Problem can be defined as follows: starting from a given moment, one
of the branches results in generation of UFAI (this branch includes
all future branches containing UFAIs), and another branch contains at
least one branch containing a FAI. Let the number of branches double
every tau (measure of time). Up to a given moment in time T from
separation of UFAIs' branch, there are 2^(T/tau)

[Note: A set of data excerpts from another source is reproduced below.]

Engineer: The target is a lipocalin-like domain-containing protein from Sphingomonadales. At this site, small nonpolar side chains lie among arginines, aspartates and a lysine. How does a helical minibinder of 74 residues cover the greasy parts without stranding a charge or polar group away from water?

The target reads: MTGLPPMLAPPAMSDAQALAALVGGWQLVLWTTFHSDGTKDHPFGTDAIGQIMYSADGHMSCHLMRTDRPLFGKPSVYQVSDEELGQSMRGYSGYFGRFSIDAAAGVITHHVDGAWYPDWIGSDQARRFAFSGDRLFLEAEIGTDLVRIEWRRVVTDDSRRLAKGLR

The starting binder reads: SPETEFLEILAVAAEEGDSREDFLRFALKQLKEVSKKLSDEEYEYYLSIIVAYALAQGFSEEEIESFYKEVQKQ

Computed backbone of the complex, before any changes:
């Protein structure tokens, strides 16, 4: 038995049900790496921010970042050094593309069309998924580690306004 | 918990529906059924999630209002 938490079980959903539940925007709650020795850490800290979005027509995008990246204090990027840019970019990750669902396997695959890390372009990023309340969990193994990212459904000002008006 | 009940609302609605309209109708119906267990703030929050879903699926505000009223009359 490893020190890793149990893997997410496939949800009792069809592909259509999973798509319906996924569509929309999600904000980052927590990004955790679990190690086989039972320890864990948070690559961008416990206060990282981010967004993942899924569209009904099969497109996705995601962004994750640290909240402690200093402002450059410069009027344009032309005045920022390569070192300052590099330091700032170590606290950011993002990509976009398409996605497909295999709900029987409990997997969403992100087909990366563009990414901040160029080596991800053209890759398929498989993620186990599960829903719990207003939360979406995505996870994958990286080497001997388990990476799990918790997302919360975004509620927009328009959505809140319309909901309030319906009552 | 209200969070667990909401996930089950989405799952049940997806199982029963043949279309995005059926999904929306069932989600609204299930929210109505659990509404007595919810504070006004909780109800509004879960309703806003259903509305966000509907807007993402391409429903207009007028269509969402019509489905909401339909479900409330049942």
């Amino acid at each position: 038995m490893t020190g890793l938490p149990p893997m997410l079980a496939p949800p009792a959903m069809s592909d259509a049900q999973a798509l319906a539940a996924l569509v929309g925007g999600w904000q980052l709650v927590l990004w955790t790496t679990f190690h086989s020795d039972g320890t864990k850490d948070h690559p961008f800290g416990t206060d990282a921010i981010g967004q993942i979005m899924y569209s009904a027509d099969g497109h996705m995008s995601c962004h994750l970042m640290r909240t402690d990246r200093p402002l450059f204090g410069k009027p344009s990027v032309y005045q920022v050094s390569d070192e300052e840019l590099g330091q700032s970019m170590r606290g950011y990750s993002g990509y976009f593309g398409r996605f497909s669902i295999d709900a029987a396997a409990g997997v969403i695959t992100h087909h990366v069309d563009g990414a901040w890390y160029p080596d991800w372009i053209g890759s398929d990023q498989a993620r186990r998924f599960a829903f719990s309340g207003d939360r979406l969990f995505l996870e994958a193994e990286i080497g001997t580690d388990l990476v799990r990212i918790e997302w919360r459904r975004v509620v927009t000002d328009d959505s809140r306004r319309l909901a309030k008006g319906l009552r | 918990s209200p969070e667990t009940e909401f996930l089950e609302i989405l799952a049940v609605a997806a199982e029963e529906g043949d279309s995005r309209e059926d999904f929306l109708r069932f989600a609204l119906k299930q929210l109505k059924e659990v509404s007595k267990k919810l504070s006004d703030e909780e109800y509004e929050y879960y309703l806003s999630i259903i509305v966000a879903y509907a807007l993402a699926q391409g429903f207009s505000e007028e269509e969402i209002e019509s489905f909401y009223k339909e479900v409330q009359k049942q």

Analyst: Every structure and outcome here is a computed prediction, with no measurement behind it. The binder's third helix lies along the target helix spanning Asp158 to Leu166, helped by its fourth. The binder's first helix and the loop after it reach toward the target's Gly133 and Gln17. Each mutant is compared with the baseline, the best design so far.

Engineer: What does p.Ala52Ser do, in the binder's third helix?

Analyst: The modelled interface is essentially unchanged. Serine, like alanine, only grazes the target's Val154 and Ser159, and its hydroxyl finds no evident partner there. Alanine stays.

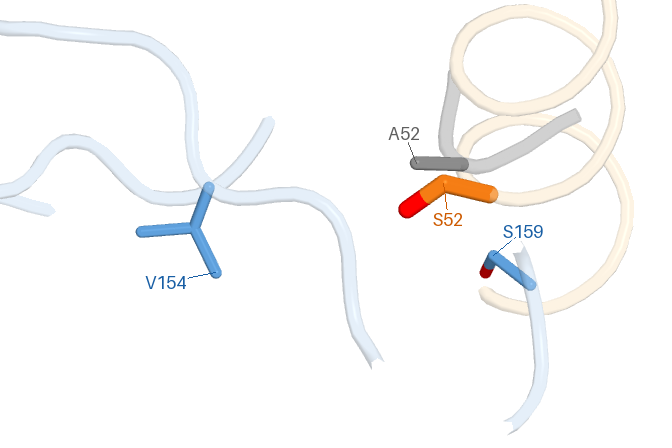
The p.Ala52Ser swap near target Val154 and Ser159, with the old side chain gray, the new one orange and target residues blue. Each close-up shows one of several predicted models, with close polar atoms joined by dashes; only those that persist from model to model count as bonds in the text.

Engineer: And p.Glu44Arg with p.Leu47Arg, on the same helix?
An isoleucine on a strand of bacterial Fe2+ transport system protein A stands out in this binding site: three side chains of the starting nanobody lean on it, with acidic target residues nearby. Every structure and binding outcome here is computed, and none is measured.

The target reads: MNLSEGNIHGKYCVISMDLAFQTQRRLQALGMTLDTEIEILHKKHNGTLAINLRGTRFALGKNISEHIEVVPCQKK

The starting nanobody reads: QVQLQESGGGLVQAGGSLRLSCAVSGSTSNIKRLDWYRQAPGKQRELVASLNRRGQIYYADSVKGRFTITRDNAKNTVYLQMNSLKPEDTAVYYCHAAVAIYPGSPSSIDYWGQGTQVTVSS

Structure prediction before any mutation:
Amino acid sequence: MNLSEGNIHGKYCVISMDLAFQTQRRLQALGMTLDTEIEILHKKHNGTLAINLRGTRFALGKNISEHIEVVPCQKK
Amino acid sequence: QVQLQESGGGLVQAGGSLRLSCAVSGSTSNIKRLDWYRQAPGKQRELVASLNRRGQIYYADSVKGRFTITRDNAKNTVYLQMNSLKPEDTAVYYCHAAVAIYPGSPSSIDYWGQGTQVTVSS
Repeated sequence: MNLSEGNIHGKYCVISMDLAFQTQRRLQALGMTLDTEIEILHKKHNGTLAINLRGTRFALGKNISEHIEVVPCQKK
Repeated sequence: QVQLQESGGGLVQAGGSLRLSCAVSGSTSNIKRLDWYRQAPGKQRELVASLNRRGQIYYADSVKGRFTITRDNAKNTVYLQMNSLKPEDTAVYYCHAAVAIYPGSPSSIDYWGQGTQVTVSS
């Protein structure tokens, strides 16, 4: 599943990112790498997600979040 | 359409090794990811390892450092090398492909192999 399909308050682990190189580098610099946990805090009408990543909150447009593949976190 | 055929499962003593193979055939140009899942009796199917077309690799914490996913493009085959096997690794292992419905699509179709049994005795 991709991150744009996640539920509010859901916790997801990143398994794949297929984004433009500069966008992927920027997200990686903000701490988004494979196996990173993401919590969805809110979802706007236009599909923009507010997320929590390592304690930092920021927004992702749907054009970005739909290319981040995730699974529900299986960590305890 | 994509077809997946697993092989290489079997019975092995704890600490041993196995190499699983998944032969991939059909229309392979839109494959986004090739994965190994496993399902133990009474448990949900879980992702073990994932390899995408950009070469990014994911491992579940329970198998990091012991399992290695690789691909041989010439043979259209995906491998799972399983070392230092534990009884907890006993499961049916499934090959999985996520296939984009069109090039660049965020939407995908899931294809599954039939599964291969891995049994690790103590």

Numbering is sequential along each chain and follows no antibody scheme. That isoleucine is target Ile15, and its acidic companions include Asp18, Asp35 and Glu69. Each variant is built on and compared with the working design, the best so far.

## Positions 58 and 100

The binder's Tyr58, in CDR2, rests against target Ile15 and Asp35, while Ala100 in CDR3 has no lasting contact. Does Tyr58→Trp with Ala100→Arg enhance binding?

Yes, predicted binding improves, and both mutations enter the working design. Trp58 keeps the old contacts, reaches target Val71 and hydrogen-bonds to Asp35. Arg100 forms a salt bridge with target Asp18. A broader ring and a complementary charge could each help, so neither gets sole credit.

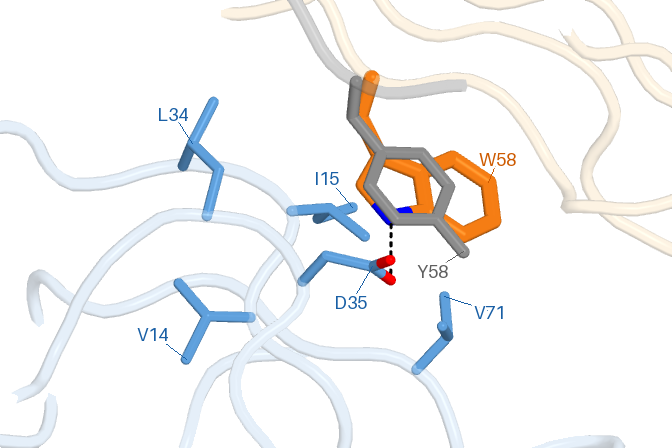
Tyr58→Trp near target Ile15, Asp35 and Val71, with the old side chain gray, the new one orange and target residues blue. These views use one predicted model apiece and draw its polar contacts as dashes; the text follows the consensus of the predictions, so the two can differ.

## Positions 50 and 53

universe configurations that may contain an UFAI. If friendly AI starts a
simulation where random events within the simulation are determined
by random generators in its own universe, different MWI branches of
FAI will generate different simulations corresponding to different
branches of UFAI real universes. Let S*tau be the amount of time
required in FAI universe to produce a tau of branching within a
simulated universe. In this case, from the start of simulation,
by the time t FAI will simulate 2^(t/(S*tau)) configurations, so
to simulate all possible UFAI configurations up to the time T it will
need time t=T*S, that is slowdown factor depends only on simulation
implementation and doesn't suffer from multiplicity of possible
configurations.

I wonder, is expected utility weighted over all possible outcomes
a rational goal to pursue? If system accepts MWI, shouldn't it rank
hightly a scheme where it gambles and performs suicide if it loses?
All its future instances will win, and it has no incentive to infect
as much future branches as possible by its presence, that is to
survive in all branches (which is an evolutionary bias).